2) Be explicit about which statutory period you selected

DocketMath’s output changes based on the limitation period option you choose. Use this quick mapping:

  • General rule: 5 yearsRCW 9A.04.080
  • Exception V1: 3 years — **RCW 9A.04.080(1)(j)
  • Exception V2: 3 years — labeled as V2 in your jurisdiction data

3) Use a “compare then decide” workflow

If there’s any uncertainty about whether V1 or V2 applies, run all plausible options and compare results. That gives you:

  • A best-case (later) deadline under 5 years
  • A worst-case (earlier) deadline under a 3-year exception

4) Validate against your calendar before trusting the date

After you generate the deadline:

  • Check the month/day visually.
  • If you’re working with year boundaries (leap years, end-of-month behavior), confirm the date rolled correctly.
  • If the deadline falls on a weekend/holiday, decide how your workflow treats “last permissible day.” (The calculator focuses on limitations periods; it doesn’t automatically resolve procedural “business day” effects.)

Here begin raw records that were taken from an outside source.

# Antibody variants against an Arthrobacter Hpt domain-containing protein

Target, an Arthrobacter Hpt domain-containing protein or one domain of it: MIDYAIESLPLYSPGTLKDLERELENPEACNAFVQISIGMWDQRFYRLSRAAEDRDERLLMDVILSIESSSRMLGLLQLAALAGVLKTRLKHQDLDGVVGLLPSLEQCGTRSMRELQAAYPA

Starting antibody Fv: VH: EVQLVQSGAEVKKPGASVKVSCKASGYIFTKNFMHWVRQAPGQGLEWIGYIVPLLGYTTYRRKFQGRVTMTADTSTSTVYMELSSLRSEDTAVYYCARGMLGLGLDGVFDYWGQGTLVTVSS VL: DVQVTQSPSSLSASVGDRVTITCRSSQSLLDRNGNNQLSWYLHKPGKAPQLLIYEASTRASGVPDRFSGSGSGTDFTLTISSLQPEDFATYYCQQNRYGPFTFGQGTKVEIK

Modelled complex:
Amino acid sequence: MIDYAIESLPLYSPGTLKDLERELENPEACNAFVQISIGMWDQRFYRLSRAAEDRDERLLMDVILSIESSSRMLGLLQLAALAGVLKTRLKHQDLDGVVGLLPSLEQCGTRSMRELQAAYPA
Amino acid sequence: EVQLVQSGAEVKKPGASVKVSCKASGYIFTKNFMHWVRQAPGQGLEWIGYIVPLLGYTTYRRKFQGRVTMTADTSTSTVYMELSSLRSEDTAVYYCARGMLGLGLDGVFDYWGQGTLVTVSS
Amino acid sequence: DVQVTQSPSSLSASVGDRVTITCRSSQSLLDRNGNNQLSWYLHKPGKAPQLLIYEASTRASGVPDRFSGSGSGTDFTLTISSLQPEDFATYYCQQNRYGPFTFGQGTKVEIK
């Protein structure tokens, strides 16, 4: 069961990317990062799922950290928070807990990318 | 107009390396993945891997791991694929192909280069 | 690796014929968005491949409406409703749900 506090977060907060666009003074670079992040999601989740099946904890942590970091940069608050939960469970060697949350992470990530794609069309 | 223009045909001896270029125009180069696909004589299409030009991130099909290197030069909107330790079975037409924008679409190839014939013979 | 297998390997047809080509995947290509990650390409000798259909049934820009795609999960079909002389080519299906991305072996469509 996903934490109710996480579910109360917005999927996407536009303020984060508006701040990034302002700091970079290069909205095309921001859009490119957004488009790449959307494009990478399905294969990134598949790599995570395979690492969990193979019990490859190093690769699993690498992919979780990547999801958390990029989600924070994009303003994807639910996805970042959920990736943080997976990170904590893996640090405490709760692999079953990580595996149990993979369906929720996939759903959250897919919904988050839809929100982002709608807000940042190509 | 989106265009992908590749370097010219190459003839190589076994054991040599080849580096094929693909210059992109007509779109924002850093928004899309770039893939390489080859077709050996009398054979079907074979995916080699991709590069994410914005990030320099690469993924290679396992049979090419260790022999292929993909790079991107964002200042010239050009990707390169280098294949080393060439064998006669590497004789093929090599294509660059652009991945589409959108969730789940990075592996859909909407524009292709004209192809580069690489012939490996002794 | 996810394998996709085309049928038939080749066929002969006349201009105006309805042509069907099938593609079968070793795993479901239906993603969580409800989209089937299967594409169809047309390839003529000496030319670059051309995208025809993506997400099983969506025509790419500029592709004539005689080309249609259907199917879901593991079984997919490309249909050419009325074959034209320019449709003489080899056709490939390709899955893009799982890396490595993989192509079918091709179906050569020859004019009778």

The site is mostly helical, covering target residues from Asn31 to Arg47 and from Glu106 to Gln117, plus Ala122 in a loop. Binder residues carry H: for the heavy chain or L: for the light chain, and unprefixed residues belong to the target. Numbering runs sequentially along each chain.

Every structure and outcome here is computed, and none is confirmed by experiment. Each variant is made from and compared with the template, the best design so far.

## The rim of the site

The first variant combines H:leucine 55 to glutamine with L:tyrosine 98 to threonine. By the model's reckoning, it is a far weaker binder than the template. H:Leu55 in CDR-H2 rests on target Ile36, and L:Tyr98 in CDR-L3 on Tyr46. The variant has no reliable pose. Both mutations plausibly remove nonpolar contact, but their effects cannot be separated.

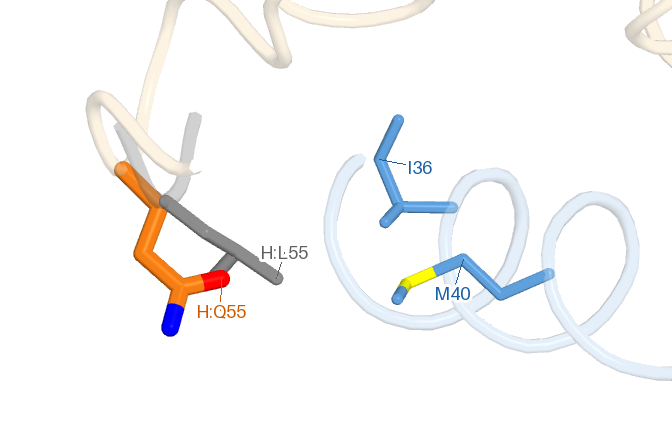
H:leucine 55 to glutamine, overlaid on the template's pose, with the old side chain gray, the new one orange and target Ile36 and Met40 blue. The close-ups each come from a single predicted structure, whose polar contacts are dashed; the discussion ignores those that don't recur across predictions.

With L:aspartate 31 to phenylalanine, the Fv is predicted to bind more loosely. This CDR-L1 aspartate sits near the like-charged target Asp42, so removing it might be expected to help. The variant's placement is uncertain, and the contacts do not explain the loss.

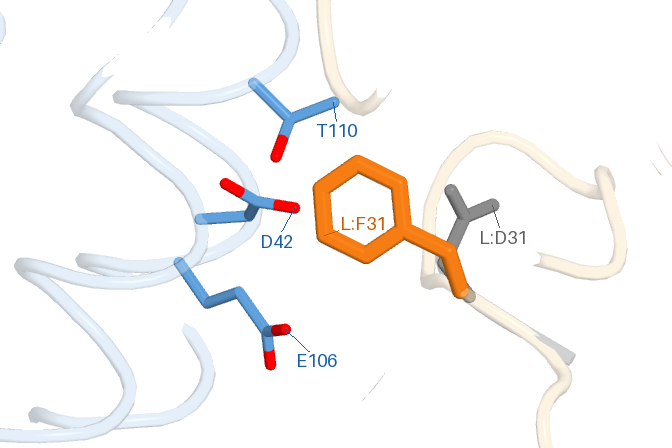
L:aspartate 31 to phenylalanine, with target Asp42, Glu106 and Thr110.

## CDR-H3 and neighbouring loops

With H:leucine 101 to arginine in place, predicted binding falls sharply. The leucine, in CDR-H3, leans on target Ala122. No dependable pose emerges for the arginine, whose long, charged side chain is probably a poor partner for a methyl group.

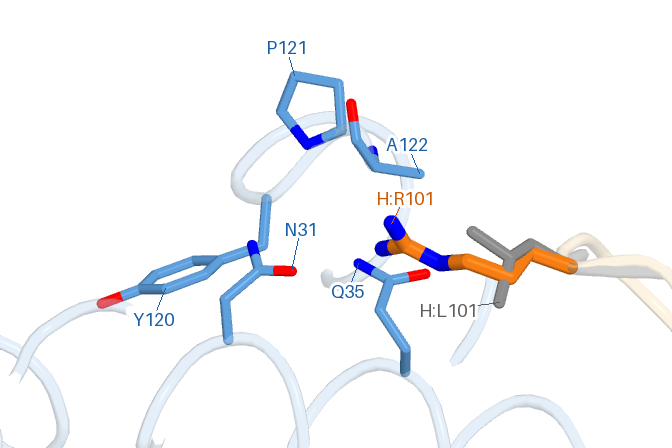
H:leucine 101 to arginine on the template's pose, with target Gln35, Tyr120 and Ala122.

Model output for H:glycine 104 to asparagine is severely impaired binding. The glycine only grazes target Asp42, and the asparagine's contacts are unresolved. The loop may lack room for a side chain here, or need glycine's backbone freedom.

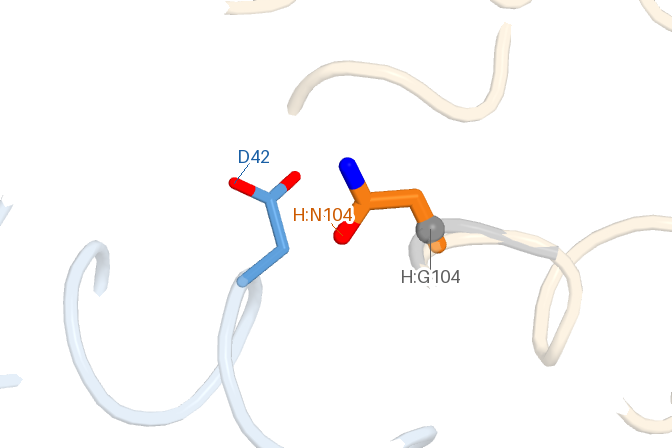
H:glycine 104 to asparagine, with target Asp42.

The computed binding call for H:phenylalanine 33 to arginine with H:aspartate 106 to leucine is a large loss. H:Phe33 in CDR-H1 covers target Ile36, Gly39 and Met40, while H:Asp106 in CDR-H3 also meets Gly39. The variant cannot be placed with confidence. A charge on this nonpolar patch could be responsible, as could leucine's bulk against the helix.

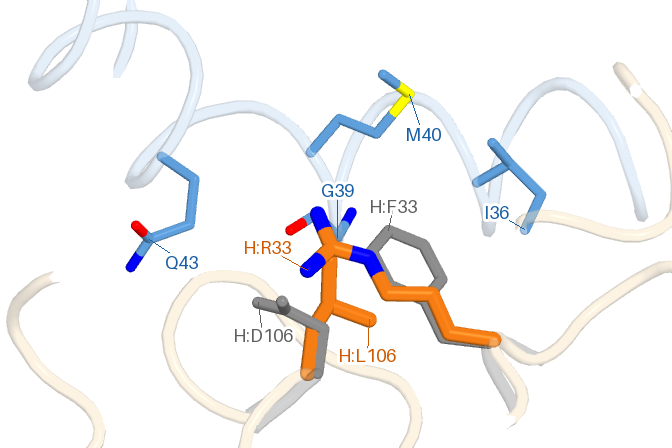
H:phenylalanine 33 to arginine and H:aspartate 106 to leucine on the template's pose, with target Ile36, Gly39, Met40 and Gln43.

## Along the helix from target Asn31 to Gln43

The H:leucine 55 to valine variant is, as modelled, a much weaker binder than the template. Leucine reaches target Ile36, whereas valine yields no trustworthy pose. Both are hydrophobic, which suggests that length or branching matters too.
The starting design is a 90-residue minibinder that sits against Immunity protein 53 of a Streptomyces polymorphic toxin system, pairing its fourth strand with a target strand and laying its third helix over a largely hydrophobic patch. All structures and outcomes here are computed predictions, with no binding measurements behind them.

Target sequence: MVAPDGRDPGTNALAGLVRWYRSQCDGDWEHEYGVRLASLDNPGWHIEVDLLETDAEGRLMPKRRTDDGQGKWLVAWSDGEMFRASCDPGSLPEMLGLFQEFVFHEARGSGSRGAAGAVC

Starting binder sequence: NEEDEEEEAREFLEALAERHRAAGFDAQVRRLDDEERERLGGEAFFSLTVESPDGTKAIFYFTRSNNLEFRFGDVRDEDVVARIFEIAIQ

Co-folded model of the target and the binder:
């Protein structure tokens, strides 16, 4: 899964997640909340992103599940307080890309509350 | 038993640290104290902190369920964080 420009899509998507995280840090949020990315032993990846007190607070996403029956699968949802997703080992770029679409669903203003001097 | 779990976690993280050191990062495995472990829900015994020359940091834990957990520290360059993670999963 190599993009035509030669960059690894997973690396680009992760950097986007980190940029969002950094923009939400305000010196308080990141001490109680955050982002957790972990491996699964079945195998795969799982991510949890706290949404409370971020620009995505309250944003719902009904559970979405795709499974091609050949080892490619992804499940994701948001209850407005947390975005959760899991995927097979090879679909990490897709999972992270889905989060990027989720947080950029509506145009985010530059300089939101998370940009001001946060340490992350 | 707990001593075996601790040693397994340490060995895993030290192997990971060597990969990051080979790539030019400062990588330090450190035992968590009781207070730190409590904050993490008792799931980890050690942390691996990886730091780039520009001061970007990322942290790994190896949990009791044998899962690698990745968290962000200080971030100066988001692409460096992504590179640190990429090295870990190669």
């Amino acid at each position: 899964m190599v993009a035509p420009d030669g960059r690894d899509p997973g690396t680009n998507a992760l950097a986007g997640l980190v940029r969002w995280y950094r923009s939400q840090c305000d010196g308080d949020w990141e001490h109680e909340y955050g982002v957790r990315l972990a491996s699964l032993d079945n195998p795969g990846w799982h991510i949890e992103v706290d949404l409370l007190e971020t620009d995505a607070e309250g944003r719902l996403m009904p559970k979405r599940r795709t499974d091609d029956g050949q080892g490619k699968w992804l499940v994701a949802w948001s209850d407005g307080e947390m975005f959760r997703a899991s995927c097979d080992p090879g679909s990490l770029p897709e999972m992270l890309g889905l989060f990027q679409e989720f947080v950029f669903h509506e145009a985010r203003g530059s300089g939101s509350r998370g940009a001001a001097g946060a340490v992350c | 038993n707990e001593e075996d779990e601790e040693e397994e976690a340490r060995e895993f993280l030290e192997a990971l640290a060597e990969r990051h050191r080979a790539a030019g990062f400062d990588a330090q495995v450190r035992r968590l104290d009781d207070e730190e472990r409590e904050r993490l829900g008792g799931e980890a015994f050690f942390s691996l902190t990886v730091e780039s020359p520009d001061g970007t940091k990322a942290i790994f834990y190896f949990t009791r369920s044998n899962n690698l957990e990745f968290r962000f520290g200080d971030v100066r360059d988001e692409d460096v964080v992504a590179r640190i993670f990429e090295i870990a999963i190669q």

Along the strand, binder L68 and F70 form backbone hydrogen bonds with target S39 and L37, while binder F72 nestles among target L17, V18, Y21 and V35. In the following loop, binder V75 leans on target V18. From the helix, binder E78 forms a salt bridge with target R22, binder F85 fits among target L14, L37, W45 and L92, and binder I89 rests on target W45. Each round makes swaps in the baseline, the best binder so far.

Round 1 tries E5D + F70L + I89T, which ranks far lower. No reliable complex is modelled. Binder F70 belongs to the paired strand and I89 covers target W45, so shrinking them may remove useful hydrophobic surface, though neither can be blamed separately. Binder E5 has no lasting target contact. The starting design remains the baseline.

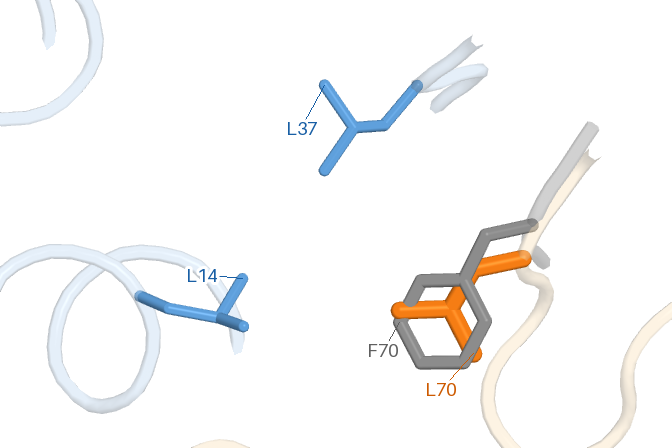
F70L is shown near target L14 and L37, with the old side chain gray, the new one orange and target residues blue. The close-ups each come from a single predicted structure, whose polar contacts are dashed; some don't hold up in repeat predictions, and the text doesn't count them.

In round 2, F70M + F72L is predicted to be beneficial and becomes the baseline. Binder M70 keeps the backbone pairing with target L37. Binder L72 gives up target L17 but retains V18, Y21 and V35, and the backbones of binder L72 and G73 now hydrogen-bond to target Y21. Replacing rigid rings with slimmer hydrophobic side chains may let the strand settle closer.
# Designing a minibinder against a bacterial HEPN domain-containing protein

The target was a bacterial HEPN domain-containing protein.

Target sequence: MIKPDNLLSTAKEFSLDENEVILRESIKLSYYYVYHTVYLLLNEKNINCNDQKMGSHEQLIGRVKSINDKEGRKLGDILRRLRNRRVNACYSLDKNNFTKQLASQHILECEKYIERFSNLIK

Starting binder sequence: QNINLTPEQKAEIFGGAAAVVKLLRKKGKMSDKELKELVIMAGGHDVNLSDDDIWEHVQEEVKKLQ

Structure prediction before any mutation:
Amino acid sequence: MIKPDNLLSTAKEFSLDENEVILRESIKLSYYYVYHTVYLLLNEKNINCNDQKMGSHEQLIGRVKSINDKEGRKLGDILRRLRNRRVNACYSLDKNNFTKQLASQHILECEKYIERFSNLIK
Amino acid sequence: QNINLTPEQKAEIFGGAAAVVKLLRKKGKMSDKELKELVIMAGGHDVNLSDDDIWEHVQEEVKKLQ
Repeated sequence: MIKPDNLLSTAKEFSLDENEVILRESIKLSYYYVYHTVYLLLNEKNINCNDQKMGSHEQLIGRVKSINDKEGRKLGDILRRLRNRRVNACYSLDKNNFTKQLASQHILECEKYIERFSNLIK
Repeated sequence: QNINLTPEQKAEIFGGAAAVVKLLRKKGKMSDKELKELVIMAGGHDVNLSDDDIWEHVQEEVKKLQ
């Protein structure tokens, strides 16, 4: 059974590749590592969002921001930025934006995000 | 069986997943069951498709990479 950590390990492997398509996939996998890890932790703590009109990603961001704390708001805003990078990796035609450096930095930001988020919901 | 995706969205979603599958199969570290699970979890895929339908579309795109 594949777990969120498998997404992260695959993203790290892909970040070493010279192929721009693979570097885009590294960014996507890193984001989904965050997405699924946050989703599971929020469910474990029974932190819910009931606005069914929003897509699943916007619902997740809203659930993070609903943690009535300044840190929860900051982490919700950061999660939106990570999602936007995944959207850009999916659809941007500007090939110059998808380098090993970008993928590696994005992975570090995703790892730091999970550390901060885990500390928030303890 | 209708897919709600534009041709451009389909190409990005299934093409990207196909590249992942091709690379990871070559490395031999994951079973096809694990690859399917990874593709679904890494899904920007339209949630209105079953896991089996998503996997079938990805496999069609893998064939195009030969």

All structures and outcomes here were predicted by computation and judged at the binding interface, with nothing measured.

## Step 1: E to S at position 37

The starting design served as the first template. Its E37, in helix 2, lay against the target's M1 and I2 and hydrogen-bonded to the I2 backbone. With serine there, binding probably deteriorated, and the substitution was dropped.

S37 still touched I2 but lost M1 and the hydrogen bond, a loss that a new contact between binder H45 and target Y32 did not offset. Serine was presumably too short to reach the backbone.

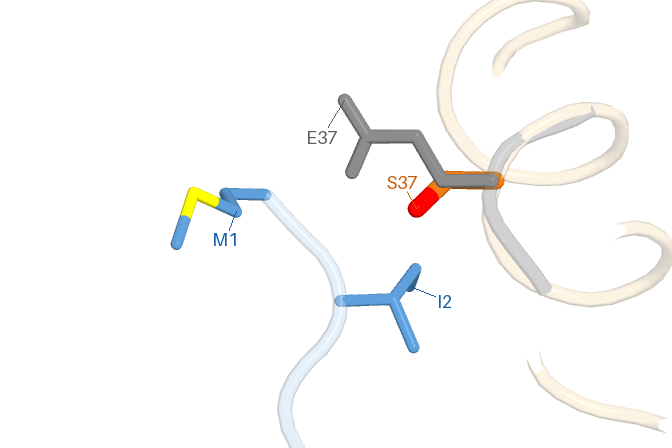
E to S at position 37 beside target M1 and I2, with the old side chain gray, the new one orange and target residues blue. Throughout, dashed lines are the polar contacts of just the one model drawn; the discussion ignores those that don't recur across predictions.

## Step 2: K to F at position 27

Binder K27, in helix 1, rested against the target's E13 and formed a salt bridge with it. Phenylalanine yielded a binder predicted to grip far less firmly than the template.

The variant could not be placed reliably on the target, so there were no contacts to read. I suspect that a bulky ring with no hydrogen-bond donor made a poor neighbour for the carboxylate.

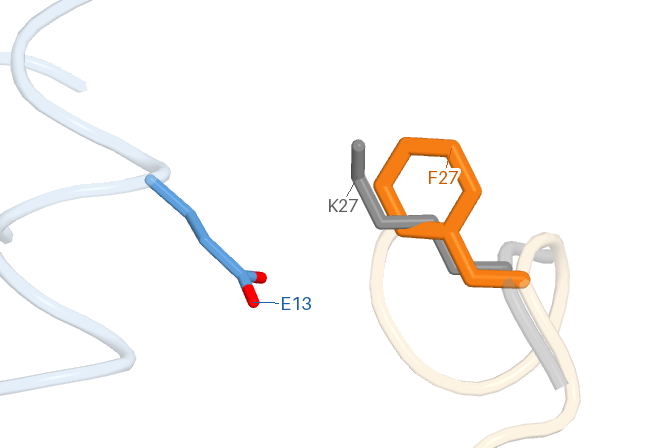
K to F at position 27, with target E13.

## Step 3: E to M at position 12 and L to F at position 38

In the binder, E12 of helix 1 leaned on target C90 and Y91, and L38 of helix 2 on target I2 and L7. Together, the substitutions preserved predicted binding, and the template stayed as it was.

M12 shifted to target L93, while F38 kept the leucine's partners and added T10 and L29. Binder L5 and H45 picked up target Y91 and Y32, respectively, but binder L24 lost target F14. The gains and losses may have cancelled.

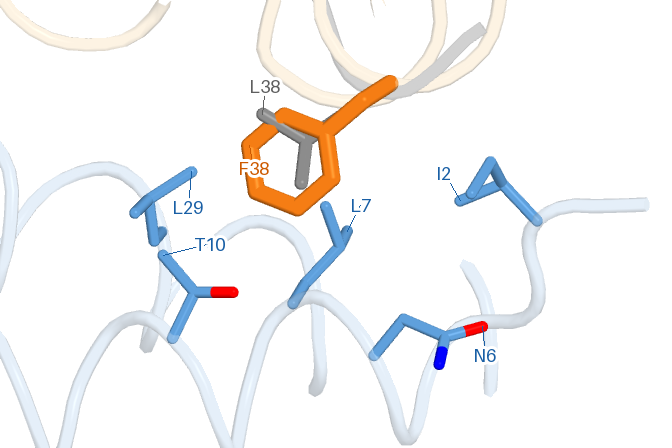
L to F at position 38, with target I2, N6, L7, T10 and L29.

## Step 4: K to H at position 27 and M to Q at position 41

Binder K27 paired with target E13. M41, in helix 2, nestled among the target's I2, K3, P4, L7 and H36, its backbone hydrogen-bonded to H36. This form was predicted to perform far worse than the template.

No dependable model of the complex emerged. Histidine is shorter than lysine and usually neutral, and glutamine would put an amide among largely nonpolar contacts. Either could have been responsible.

Pitfall: A two-year difference is often the gap between “safe” and “late.” When the stakes are high, double-check you selected 3 years (V1/V2) vs. 5 years (RCW 9A.04.080).

5) Keep an audit trail in your notes

You can make your deadline computations more defensible in reviews by recording:

  • Start date you used
  • Limitation option selected (General / V1 / V2)
  • Calculator output deadline date
  • Any reason for choosing the exception (even a short one)

Sources and references

Start with the primary authority for Washington and confirm the effective date before relying on any output. If the rule has been amended, update the inputs and rerun the calculation.